Problems

1. (10 points) Textbook problem 4.2
2. (10 points) Textbook problem 4.6. Express your answers using choose and/or summation notation. There's no need to compute numerical answers.
3. (10 points) Textbook problem 4.7
4. (10 points) A student invests on three risky projects. He will spend $100 on each project. Let S1, S2 and S3 be the events that the first, second and third project respectively return some money. Suppose all events are mutually independent and \( p_1 = P(S1)=0.2 \) and \( S1 \) returns $1000, \( p_2 = P(S2)=0.3 \) and \( S2 \) returns $500, \( p_3 = P(S3)=0.6 \) and \( S3 \) returns $200. Let \(W \) be the random variable that represents the student's net returns in dollars.
   1. Calculate the possible values for \(W \) and the corresponding probabilities
   2. What is the expected value of the winnings, \(E[W] \) ?

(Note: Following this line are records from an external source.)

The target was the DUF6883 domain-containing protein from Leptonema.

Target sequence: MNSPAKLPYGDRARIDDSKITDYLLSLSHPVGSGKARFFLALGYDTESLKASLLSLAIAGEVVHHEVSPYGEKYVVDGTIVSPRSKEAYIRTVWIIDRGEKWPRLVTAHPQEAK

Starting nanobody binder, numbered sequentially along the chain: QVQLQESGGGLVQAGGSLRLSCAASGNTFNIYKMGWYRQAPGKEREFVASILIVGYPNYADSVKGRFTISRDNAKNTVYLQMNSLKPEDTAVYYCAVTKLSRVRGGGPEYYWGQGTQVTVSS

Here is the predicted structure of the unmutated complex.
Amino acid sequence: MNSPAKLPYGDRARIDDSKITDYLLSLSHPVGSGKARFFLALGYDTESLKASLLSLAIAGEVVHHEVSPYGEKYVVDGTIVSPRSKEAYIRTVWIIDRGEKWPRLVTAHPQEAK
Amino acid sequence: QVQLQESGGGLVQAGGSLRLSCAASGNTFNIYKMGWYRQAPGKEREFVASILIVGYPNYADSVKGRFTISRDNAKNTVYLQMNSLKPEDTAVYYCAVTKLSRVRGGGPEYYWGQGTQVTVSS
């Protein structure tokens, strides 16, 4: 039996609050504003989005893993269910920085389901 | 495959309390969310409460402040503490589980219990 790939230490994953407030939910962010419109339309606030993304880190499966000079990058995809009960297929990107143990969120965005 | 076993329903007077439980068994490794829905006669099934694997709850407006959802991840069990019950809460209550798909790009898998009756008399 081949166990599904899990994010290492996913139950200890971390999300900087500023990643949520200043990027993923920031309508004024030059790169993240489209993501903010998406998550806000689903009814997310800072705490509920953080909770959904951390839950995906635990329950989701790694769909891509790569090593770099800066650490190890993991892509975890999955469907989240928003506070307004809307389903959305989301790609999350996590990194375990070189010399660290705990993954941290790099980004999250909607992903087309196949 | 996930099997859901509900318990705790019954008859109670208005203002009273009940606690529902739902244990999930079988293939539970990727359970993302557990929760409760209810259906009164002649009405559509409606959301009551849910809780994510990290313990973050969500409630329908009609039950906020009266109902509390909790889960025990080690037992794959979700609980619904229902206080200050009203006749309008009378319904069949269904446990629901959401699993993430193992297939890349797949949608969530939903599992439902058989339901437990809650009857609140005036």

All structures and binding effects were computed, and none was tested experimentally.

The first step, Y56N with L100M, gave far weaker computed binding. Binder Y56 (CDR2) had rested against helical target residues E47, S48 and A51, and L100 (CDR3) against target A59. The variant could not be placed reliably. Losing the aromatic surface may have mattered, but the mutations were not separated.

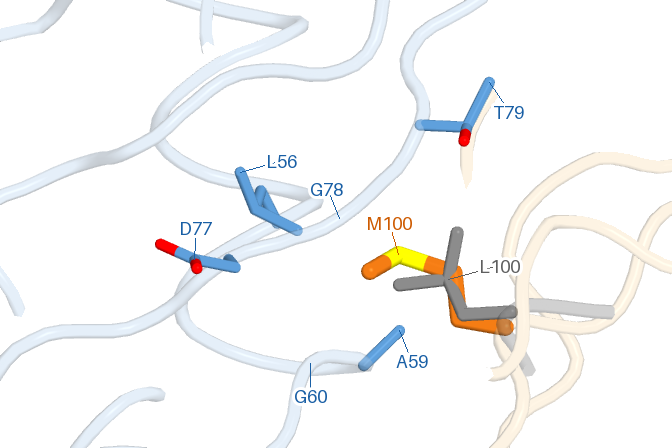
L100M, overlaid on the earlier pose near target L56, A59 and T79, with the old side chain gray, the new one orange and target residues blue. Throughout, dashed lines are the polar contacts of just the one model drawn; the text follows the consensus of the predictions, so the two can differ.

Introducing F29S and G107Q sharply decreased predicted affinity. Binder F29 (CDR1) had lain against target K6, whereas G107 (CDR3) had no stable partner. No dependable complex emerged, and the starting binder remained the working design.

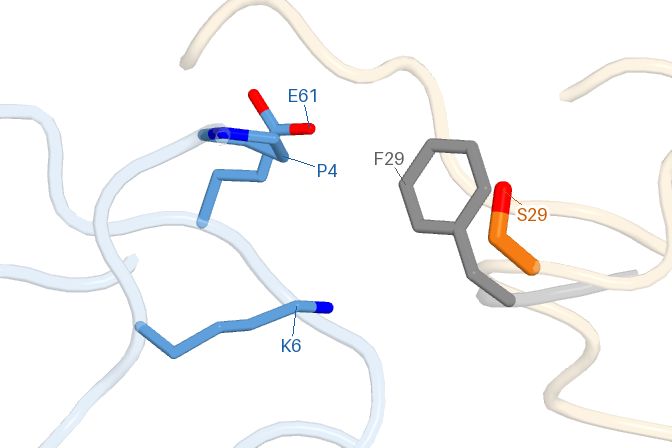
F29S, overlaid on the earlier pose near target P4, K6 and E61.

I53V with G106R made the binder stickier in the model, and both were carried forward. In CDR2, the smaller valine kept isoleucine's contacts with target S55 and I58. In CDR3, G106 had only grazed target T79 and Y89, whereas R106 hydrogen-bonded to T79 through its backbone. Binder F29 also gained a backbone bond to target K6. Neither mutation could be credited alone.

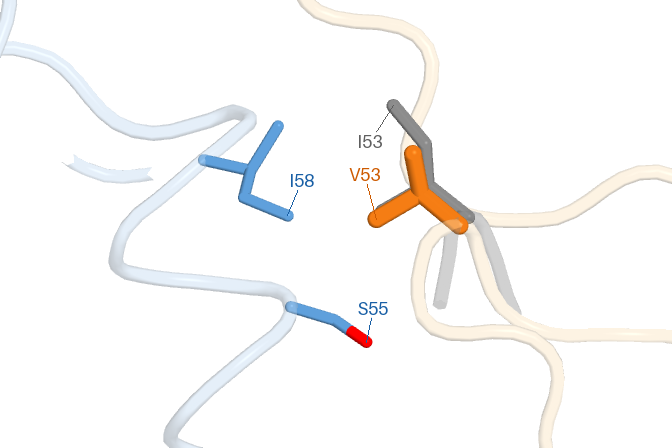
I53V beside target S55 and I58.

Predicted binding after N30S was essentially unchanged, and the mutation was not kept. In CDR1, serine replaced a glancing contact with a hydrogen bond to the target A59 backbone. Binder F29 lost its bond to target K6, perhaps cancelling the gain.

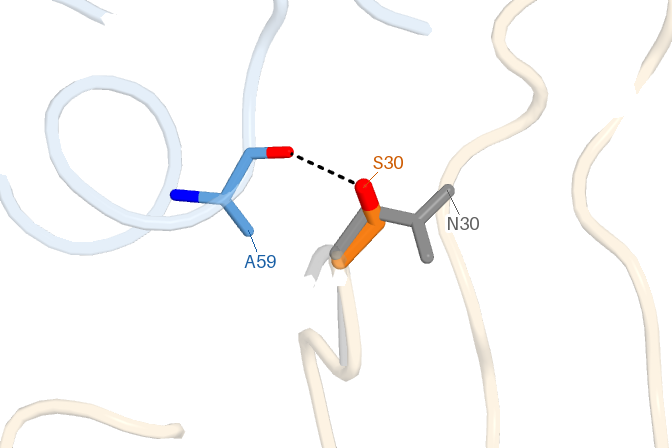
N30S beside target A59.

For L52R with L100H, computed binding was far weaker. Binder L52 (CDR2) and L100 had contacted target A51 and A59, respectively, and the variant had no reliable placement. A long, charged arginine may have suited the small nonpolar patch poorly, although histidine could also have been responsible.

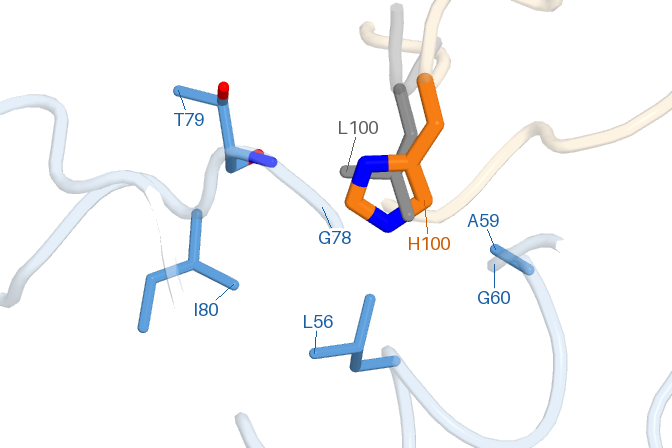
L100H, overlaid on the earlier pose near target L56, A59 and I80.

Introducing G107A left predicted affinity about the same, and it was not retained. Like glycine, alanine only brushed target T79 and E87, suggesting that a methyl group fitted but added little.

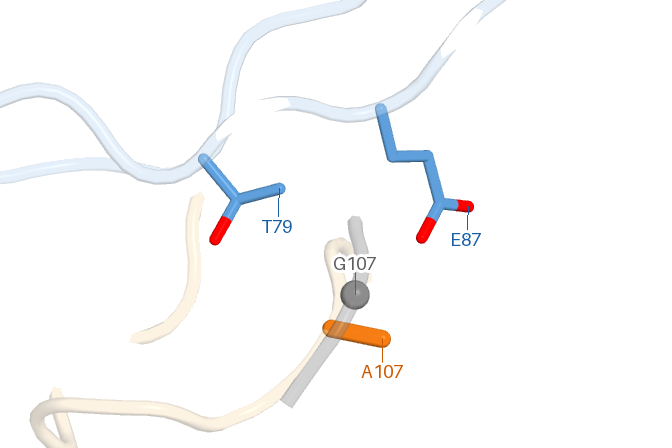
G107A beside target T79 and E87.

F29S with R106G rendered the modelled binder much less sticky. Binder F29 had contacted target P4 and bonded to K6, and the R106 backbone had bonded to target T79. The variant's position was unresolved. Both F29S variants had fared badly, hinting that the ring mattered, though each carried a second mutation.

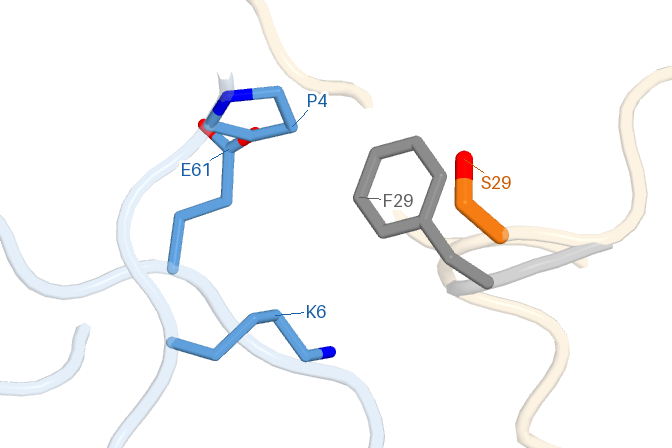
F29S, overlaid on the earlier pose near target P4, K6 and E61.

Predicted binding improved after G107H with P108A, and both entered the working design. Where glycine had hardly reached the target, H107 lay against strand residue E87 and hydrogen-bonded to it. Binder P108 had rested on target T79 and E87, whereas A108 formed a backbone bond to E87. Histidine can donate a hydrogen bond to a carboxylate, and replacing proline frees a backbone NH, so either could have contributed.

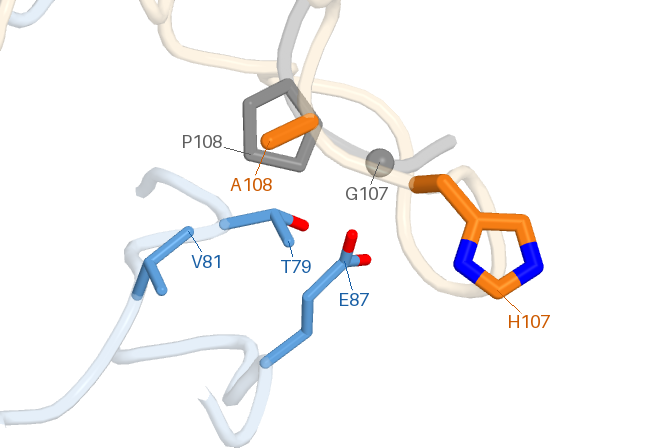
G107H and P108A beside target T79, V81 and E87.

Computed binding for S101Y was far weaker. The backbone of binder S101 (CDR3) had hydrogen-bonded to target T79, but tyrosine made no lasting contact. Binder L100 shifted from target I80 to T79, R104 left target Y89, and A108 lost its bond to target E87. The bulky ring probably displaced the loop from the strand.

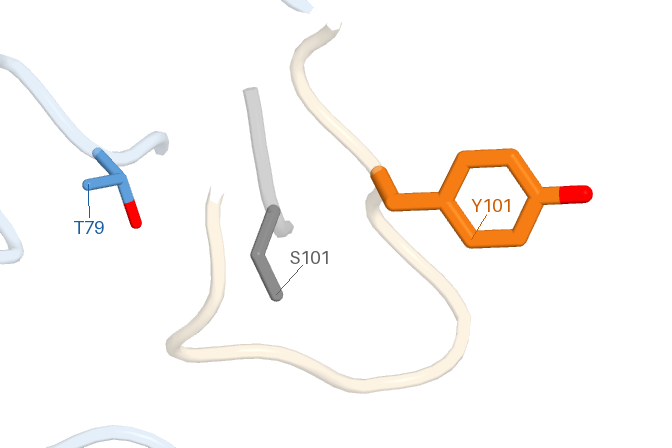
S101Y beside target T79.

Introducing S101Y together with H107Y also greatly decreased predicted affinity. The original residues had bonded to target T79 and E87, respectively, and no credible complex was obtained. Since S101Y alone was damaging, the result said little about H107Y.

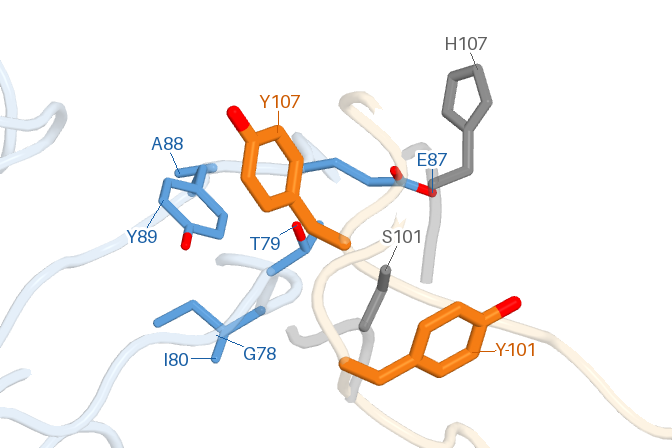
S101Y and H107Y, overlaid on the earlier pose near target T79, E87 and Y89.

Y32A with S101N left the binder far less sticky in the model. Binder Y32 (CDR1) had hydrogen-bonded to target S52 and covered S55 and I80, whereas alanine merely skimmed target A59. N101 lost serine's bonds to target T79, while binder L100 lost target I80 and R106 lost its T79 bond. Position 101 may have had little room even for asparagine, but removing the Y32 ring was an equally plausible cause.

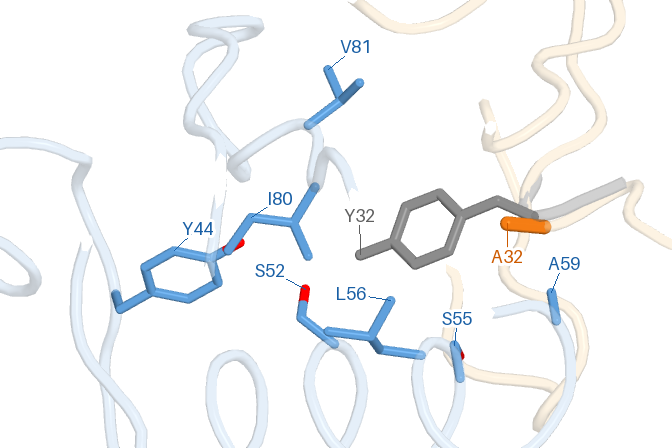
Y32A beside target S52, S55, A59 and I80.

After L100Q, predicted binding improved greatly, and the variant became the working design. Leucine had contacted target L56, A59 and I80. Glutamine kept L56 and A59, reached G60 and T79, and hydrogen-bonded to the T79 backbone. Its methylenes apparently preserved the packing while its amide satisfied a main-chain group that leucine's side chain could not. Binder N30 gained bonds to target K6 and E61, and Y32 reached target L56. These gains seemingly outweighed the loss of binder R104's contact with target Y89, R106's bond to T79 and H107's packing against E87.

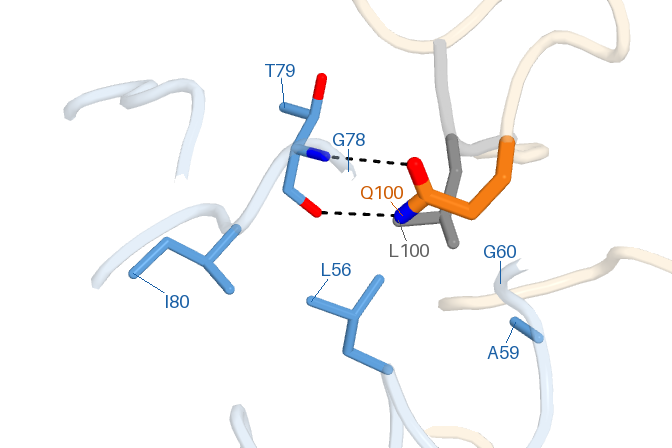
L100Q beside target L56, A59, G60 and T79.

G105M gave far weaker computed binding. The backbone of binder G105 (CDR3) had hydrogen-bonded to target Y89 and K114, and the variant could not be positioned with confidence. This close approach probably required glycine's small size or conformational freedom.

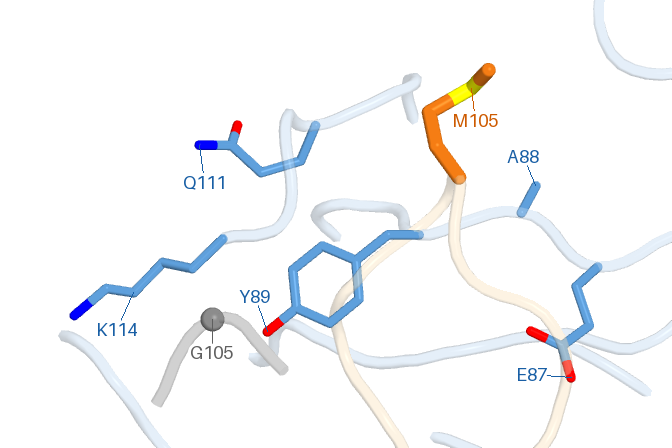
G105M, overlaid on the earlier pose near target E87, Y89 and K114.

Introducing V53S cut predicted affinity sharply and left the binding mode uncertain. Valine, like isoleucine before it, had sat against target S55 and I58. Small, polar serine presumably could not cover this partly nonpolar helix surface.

5. (10 points) Textbook problem 4.23. Do both parts of this problem. For part (b) of this problem, simulate with \( N = 10^5 \) trials and submit your answer as a graph (plot) of a function of \( p \) where \( p = 0.1, 0.2, \ldots, 0.9, 1 \). Submit your code for this problem by pasting it in your pdf, not in a separate file.
6. (2 extra points) Textbook problem 4.14.